A sample of a gas occupies a volume of 1158 mL at 59ºC and 0.76 atm. What would be the new volume if temperature decreases to 40ºC and pressure increases to 1.40 atm?
use
P1V1/T1=P2V2/T2
To find the new volume, we can use the combined gas law equation, which combines Boyle's Law, Charles' Law, and Gay-Lussac's Law. The equation is as follows:
(P1 * V1) / (T1) = (P2 * V2) / (T2)
Where:
P1 = initial pressure
V1 = initial volume
T1 = initial temperature
P2 = final pressure
V2 = final volume (which we need to find)
T2 = final temperature
Let's plug in the given values:
P1 = 0.76 atm
V1 = 1158 mL
T1 = 59ºC -> convert to Kelvin by adding 273.15 (59 + 273.15 = 332.15 K)
P2 = 1.40 atm
T2 = 40ºC -> convert to Kelvin (40 + 273.15 = 313.15 K)

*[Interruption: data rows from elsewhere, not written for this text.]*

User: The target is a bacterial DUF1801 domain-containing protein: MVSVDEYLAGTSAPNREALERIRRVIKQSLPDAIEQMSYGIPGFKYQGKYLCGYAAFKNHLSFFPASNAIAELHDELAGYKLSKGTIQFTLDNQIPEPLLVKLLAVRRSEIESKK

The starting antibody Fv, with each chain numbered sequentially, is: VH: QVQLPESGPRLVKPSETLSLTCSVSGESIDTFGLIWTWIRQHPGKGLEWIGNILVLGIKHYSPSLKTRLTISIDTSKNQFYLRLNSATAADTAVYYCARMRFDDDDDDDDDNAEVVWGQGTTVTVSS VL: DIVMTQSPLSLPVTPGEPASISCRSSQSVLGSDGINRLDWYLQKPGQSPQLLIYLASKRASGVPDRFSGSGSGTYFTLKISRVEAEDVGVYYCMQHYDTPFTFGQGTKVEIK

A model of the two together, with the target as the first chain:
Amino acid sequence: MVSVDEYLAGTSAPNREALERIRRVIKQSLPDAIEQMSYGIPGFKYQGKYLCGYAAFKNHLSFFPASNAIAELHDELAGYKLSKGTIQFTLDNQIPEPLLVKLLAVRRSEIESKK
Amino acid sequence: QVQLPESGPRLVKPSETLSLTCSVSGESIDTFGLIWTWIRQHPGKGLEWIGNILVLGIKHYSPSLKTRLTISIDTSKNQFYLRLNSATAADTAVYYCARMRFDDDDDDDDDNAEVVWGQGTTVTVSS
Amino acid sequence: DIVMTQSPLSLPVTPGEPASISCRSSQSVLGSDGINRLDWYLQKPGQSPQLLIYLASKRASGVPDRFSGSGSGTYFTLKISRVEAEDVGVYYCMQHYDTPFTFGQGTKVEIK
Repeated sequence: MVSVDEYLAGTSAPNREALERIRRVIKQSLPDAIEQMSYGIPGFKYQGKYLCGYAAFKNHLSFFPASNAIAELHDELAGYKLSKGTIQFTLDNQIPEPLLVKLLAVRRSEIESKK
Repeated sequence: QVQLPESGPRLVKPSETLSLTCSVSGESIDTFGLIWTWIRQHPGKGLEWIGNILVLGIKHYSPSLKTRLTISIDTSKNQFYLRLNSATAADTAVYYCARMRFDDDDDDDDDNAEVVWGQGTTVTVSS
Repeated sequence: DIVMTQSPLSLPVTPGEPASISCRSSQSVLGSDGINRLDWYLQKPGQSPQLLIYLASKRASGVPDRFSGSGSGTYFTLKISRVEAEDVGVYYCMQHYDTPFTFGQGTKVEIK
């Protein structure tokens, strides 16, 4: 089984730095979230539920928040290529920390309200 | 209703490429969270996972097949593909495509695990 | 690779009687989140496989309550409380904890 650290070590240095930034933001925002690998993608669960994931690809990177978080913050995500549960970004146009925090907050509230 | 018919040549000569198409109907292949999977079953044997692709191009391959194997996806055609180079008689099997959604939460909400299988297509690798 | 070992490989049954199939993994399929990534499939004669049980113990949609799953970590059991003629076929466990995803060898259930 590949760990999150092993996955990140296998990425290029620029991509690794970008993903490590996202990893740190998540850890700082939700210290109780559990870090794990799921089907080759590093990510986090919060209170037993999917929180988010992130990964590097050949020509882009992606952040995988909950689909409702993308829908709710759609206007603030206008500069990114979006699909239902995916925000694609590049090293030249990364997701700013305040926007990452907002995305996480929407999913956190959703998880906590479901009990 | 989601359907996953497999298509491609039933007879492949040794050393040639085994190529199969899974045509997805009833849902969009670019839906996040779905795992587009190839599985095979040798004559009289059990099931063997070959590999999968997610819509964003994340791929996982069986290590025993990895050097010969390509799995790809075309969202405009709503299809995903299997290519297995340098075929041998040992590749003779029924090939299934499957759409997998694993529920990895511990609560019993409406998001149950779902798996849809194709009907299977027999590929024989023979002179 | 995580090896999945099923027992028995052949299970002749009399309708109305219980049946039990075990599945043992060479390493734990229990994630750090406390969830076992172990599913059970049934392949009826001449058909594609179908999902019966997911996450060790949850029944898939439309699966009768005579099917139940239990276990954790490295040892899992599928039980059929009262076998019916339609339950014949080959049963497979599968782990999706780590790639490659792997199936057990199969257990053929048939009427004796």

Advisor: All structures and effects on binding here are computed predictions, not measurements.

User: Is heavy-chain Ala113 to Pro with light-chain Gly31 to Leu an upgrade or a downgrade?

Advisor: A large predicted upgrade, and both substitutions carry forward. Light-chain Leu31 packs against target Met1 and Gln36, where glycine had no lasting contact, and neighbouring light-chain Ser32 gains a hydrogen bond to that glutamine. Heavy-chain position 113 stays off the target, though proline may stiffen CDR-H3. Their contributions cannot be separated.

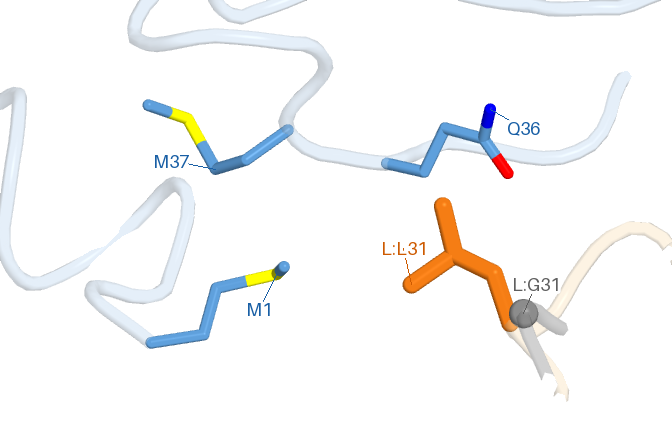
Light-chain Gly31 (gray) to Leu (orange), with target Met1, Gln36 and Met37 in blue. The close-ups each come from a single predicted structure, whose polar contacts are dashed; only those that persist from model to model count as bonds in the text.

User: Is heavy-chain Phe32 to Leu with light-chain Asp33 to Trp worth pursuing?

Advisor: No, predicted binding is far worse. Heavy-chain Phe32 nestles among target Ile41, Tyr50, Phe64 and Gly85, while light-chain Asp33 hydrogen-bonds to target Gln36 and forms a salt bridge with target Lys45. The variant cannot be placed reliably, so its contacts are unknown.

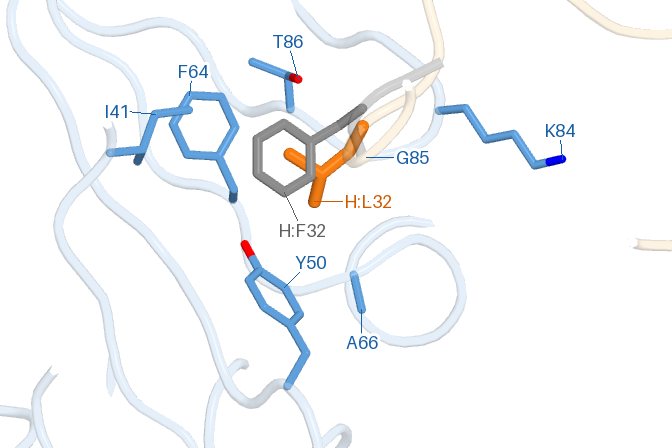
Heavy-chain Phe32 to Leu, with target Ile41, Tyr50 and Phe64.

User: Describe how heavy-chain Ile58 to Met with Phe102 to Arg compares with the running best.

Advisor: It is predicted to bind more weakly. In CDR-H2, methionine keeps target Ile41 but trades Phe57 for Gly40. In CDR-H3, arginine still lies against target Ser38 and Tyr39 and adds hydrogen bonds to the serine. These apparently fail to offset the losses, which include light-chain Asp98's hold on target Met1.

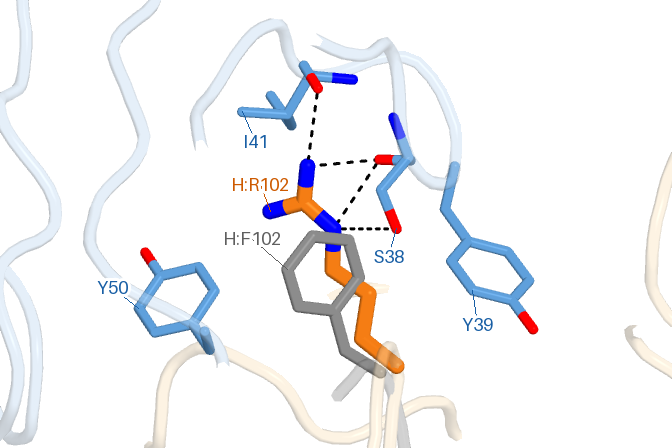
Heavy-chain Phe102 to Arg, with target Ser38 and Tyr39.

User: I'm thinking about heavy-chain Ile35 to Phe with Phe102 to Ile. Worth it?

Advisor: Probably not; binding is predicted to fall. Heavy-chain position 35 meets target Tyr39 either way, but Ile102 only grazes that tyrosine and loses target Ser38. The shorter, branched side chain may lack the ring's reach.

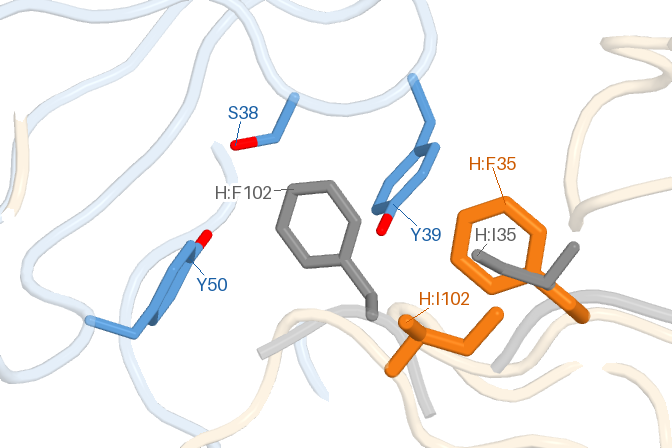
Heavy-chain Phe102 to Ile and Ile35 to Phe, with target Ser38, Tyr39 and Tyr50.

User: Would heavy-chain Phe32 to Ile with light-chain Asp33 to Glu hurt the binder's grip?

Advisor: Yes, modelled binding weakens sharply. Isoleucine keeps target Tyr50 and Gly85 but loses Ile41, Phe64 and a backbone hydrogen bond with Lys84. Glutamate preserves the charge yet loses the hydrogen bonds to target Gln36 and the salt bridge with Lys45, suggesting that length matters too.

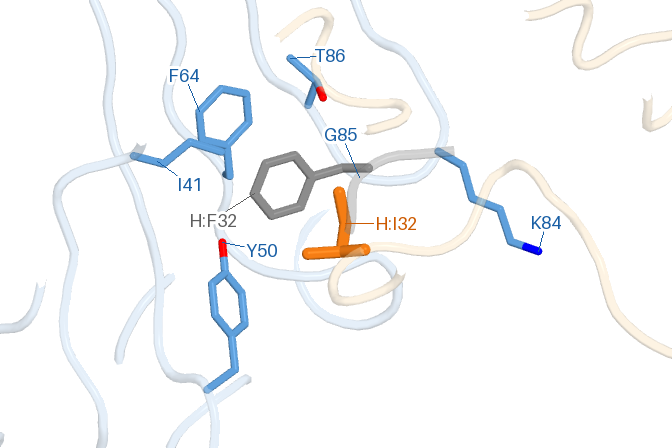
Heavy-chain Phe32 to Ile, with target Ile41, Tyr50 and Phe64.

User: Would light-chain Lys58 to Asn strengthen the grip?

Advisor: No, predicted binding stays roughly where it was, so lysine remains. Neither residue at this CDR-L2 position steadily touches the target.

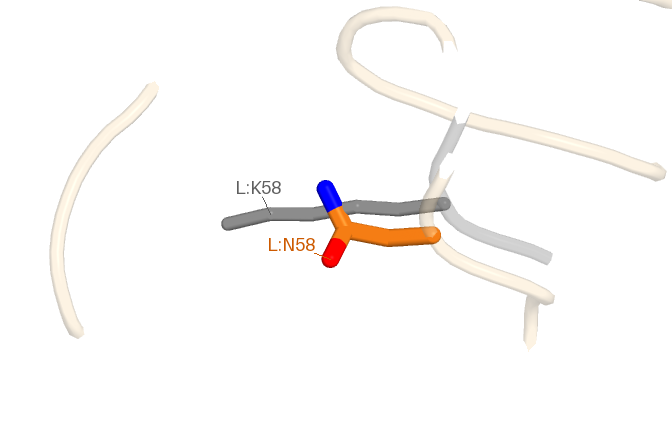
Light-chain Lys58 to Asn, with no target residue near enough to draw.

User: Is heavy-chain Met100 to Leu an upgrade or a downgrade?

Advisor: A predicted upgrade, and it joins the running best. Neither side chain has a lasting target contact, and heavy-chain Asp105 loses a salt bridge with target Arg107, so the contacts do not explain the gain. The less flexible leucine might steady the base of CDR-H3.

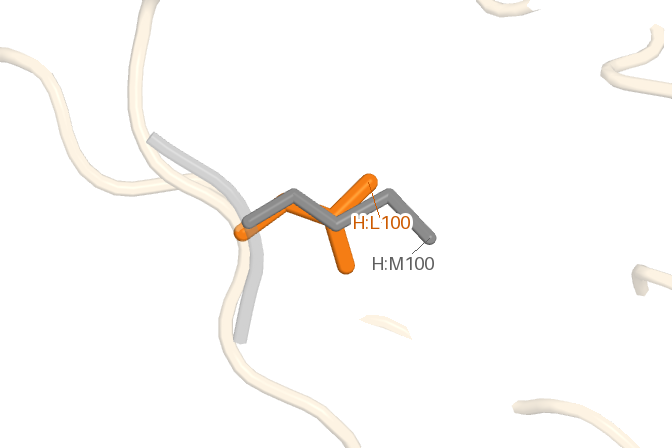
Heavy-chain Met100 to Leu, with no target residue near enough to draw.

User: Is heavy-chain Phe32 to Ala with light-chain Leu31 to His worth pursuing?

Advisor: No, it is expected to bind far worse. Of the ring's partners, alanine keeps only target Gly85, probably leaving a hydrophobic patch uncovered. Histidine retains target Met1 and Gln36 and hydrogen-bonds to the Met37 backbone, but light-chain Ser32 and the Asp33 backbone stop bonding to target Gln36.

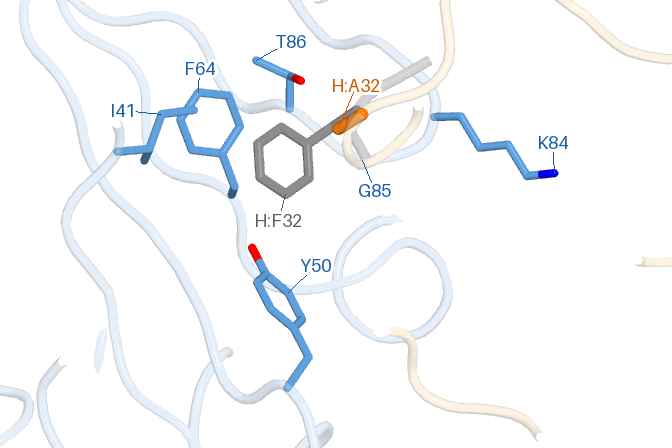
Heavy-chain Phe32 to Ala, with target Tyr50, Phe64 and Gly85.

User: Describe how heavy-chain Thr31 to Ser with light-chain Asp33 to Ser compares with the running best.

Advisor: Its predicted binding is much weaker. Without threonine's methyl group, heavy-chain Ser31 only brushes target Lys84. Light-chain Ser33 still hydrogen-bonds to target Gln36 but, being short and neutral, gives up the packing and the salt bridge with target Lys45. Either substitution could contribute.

Now we can rearrange the equation to solve for V2:
V2 = (P1 * V1 * T2) / (P2 * T1)
Substituting the given values into the equation:
V2 = (0.76 atm * 1158 mL * 313.15 K) / (1.40 atm * 332.15 K)

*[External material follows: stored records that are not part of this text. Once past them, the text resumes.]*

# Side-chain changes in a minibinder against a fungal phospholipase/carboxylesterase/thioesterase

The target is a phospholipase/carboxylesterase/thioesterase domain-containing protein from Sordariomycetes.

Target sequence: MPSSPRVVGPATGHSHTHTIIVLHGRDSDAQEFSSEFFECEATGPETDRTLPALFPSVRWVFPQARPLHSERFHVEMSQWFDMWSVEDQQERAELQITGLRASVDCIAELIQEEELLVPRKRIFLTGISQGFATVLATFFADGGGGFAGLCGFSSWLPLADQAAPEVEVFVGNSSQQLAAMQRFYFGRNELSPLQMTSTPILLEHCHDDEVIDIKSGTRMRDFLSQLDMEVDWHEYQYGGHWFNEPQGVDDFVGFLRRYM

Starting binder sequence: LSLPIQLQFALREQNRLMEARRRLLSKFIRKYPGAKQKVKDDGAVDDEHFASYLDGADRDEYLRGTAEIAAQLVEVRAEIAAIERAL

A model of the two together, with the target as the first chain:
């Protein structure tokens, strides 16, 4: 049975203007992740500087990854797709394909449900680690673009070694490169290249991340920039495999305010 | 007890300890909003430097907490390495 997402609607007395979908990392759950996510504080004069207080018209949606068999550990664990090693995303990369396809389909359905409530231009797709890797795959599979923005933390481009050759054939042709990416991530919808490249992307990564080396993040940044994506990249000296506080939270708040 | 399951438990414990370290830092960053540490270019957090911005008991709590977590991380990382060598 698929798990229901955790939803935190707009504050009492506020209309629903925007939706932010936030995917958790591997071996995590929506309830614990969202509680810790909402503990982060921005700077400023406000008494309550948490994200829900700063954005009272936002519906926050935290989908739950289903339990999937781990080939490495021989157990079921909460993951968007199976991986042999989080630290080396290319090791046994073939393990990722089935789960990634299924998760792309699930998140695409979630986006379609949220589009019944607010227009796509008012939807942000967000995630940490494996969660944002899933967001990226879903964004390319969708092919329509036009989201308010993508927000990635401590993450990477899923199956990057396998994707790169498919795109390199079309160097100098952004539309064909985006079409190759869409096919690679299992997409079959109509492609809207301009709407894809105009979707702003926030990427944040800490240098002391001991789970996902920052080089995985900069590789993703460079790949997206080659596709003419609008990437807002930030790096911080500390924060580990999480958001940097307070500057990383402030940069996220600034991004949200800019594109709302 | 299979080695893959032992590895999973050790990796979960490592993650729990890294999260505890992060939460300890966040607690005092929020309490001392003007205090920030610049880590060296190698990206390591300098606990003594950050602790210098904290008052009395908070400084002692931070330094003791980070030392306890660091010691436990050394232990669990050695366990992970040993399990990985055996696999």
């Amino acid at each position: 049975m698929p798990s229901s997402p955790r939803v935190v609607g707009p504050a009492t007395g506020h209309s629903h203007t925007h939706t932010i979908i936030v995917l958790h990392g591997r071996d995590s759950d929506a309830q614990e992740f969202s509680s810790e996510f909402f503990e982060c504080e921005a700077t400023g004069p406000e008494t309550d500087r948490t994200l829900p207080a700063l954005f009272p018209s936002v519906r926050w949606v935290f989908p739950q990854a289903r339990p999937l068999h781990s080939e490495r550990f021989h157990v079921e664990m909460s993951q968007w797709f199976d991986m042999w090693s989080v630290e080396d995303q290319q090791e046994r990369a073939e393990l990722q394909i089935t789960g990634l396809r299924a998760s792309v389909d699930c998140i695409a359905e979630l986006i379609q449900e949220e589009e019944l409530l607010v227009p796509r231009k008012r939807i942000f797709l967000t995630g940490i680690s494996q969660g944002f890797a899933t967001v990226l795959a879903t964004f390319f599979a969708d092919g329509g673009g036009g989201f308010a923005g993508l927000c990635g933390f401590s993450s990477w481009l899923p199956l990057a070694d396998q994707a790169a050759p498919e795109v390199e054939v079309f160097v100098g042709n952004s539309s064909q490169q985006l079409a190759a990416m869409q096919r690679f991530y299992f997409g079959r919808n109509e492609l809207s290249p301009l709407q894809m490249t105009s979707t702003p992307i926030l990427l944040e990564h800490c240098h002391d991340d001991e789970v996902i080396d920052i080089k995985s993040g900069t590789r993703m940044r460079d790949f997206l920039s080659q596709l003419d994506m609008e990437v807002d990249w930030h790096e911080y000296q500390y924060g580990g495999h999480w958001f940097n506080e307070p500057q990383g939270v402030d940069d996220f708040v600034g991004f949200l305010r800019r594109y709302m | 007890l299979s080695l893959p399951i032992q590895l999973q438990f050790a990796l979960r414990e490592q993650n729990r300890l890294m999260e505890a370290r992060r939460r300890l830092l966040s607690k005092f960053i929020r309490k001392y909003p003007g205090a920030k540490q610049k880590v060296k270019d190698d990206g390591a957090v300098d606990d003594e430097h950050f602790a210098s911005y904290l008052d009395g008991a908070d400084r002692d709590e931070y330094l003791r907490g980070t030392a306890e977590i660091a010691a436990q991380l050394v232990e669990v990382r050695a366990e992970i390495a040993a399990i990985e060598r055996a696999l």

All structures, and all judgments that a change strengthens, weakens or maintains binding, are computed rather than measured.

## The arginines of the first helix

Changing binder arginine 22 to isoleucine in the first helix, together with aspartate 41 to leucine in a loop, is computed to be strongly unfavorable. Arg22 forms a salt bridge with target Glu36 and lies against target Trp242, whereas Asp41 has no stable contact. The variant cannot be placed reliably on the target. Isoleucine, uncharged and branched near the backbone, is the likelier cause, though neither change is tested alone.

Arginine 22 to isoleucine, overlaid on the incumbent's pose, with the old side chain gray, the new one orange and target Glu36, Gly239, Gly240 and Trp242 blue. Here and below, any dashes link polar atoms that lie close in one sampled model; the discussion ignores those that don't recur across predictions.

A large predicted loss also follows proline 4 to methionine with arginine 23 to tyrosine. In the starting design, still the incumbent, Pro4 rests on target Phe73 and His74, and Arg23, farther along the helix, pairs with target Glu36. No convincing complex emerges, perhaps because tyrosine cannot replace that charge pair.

Before calculating, let's convert mL to liters by dividing by 1000:
V2 = (0.76 atm * 1.158 L * 313.15 K) / (1.40 atm * 332.15 K)
Now we can cancel out the units:
V2 = 0.680 L
Therefore, the new volume would be approximately 0.680 L when the temperature decreases to 40ºC and the pressure increases to 1.40 atm.